**About this exercise**
Each line with the word "fiber" must appear in the answer, copied from the records.
Start of Records provided
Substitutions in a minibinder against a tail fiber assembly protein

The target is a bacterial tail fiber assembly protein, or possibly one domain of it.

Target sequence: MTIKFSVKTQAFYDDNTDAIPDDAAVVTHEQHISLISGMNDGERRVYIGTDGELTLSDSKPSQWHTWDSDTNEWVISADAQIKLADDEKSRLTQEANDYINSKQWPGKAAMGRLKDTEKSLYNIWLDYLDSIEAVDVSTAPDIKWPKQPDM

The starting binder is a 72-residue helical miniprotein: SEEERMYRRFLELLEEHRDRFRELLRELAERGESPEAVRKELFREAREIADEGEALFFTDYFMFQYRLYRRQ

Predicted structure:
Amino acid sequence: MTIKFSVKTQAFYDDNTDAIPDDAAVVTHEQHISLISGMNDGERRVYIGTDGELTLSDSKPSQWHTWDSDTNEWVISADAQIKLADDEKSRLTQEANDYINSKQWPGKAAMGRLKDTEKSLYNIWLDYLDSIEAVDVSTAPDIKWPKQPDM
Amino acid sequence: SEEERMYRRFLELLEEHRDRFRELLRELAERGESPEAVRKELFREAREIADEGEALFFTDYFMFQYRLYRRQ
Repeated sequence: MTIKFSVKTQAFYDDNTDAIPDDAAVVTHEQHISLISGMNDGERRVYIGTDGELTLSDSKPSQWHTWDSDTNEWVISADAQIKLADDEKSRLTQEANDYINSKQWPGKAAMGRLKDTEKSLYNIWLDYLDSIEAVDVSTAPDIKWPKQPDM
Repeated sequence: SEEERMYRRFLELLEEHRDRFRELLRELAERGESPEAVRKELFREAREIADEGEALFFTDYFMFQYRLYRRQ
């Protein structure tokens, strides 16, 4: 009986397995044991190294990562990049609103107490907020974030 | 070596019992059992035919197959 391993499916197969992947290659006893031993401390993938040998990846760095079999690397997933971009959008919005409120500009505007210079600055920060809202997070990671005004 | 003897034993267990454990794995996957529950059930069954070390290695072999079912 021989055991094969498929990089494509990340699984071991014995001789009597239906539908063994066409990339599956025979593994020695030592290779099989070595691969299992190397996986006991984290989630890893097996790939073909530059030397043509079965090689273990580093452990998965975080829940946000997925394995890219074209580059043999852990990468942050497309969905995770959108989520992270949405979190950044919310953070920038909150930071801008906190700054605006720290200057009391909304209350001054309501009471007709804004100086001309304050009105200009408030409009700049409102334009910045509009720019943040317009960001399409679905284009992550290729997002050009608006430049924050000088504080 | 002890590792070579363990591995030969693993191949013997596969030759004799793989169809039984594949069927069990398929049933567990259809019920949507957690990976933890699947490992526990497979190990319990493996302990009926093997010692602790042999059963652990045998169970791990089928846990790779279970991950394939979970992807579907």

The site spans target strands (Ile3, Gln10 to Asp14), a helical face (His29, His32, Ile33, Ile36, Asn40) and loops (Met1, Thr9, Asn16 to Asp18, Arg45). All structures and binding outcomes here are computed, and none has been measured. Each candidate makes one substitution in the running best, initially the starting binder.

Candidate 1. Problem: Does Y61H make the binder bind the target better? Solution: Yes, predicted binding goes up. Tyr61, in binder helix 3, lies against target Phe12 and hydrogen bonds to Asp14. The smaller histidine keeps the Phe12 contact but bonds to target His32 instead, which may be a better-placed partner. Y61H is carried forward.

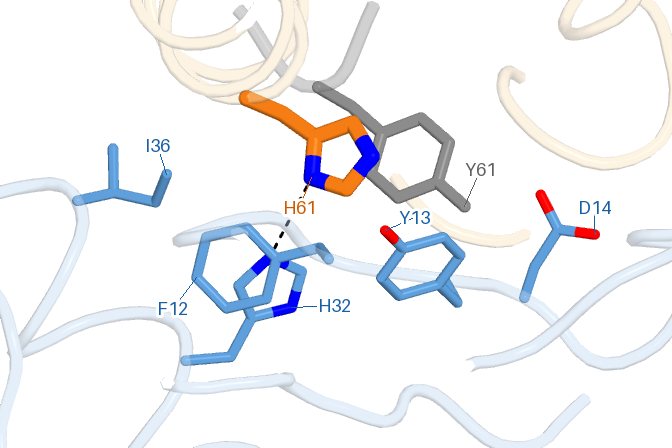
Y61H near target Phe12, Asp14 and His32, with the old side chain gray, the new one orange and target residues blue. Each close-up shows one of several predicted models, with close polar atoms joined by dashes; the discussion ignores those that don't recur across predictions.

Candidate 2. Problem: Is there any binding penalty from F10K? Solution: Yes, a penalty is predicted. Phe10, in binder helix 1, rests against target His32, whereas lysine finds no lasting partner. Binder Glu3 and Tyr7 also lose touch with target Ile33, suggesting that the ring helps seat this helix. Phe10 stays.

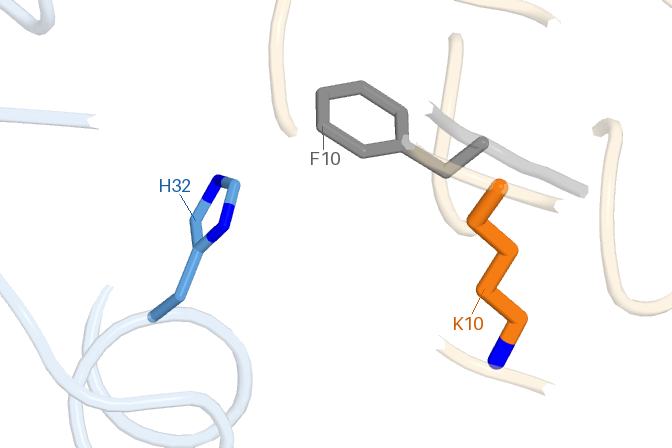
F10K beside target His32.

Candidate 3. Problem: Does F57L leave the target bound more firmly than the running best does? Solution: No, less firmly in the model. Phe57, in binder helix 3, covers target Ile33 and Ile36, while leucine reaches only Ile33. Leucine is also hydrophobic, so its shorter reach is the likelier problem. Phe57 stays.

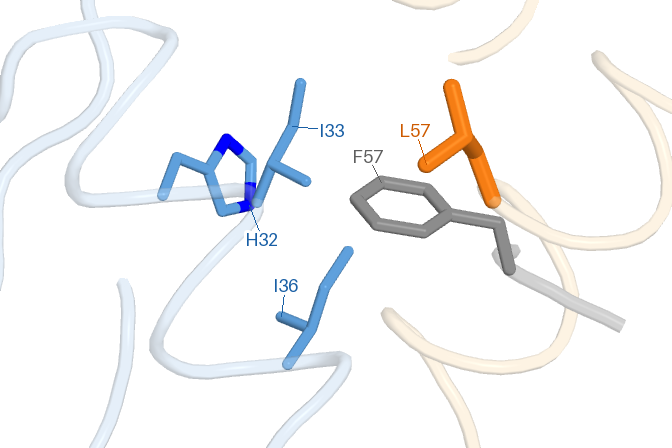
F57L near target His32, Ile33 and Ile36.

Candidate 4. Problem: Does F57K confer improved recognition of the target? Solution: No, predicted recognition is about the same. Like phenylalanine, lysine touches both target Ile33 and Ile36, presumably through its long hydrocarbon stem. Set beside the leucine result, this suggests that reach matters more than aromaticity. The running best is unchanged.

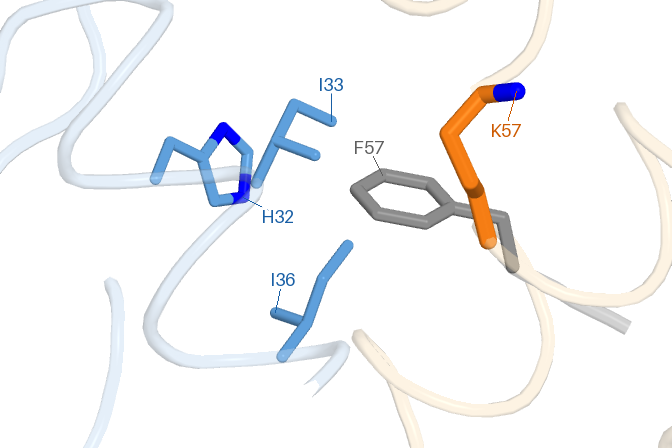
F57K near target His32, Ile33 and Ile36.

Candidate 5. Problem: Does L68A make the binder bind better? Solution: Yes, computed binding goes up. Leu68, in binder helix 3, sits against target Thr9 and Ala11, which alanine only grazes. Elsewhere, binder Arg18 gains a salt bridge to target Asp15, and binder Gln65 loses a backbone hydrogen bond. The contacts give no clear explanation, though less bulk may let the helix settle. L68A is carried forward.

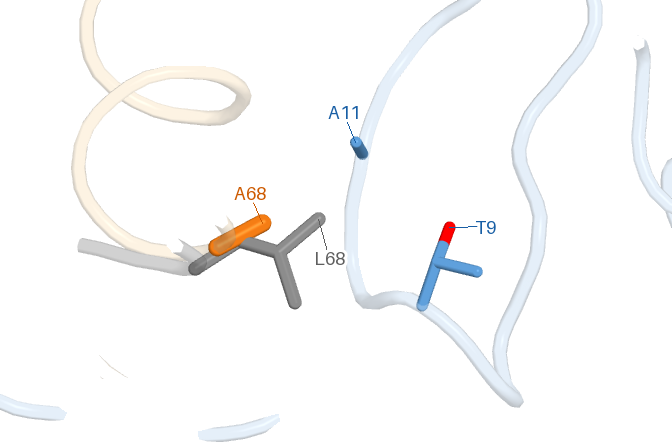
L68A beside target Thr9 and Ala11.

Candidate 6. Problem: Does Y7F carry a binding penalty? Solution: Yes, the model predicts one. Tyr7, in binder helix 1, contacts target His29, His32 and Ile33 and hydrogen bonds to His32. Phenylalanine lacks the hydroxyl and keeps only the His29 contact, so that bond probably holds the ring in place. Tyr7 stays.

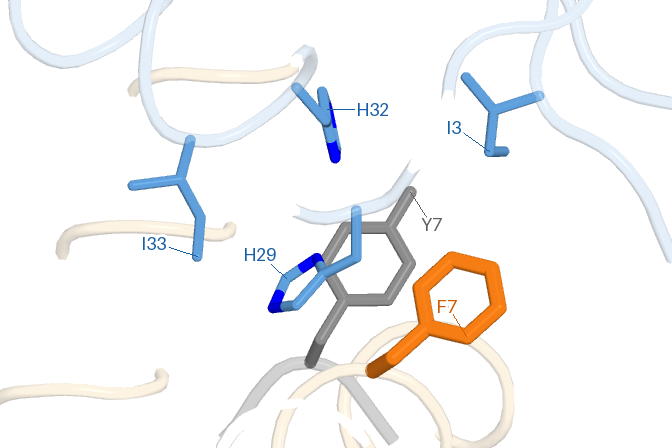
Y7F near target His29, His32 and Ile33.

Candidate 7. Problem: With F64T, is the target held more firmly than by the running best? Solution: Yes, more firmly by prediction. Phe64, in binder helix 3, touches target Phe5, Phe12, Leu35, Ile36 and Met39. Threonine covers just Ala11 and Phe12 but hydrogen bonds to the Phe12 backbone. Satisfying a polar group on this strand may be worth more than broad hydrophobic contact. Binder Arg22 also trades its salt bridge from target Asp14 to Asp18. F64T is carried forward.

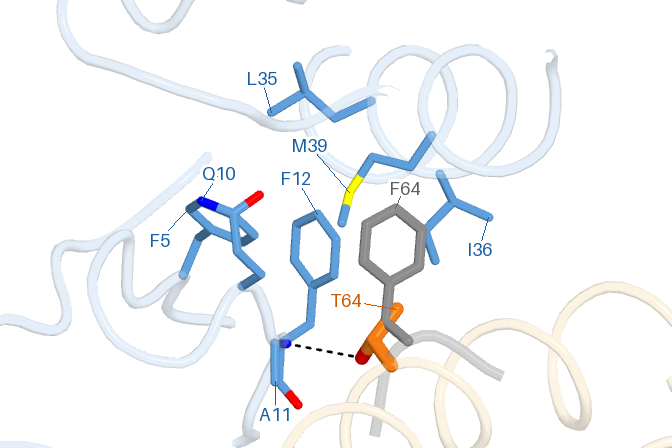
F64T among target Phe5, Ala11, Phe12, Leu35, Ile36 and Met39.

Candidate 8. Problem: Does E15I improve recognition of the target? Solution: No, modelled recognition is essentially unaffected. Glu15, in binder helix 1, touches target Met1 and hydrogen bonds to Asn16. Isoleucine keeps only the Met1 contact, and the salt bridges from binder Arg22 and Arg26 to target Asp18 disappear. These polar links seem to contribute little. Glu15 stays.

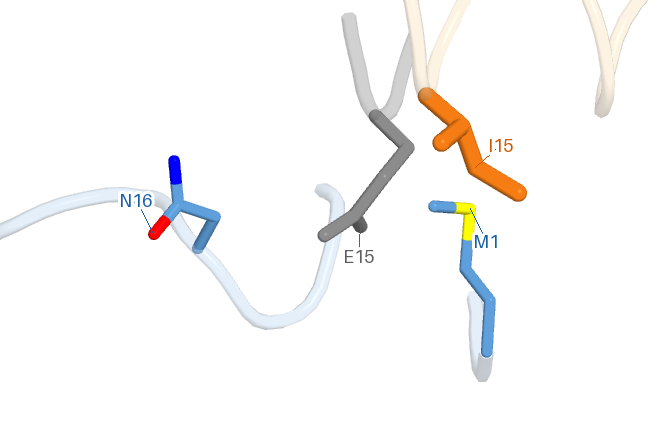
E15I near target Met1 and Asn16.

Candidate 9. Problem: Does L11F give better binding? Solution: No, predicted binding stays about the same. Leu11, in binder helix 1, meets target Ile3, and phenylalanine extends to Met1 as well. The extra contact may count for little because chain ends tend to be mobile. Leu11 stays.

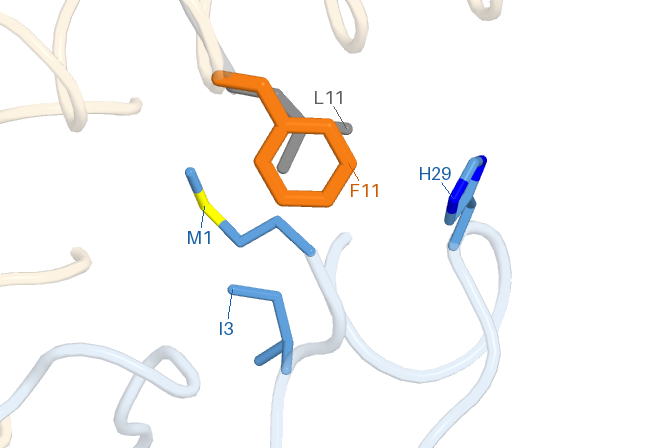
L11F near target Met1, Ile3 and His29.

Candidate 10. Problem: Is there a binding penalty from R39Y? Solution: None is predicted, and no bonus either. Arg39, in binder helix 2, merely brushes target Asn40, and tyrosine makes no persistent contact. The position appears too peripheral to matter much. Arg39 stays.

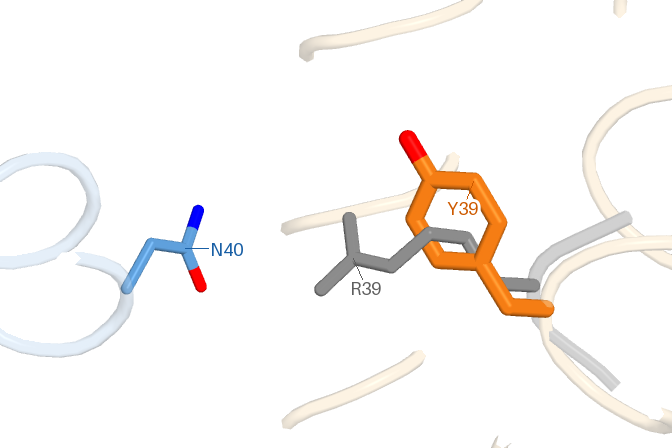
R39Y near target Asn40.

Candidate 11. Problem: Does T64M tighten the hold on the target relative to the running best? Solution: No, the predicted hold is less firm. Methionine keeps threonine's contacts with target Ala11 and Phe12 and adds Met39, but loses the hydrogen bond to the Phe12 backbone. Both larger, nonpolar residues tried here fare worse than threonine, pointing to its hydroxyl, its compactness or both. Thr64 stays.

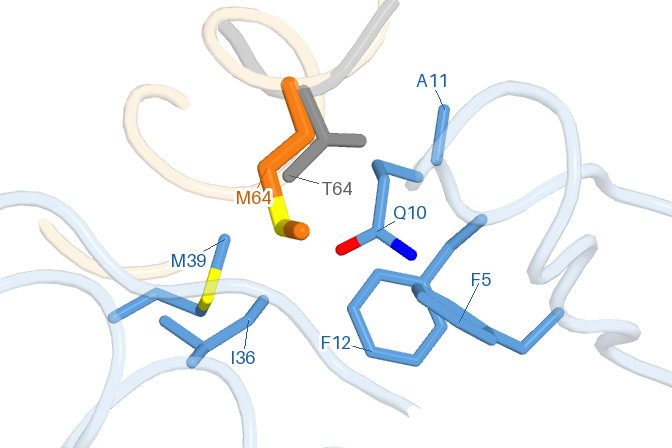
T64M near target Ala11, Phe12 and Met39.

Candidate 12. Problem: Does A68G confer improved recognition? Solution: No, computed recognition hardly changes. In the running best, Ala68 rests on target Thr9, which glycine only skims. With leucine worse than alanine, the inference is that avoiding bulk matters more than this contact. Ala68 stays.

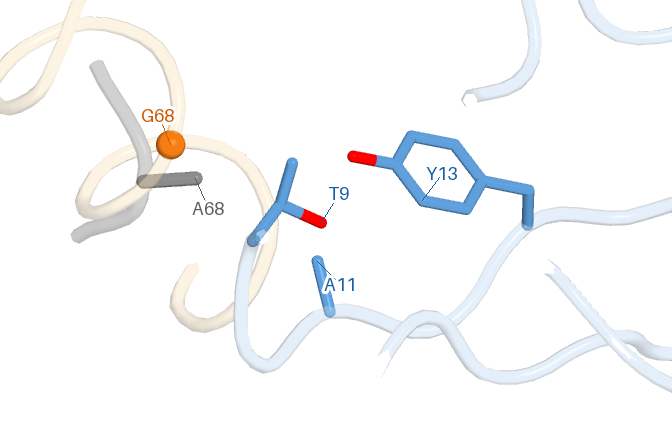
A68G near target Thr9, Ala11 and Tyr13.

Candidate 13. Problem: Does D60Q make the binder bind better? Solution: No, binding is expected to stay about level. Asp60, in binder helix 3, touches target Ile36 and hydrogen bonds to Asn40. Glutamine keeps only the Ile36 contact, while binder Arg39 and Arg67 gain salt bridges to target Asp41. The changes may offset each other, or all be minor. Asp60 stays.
End of Records provided
**Solution for this task**
Substitutions in a minibinder against a tail fiber assembly protein
The target is a bacterial tail fiber assembly protein, or possibly one domain of it.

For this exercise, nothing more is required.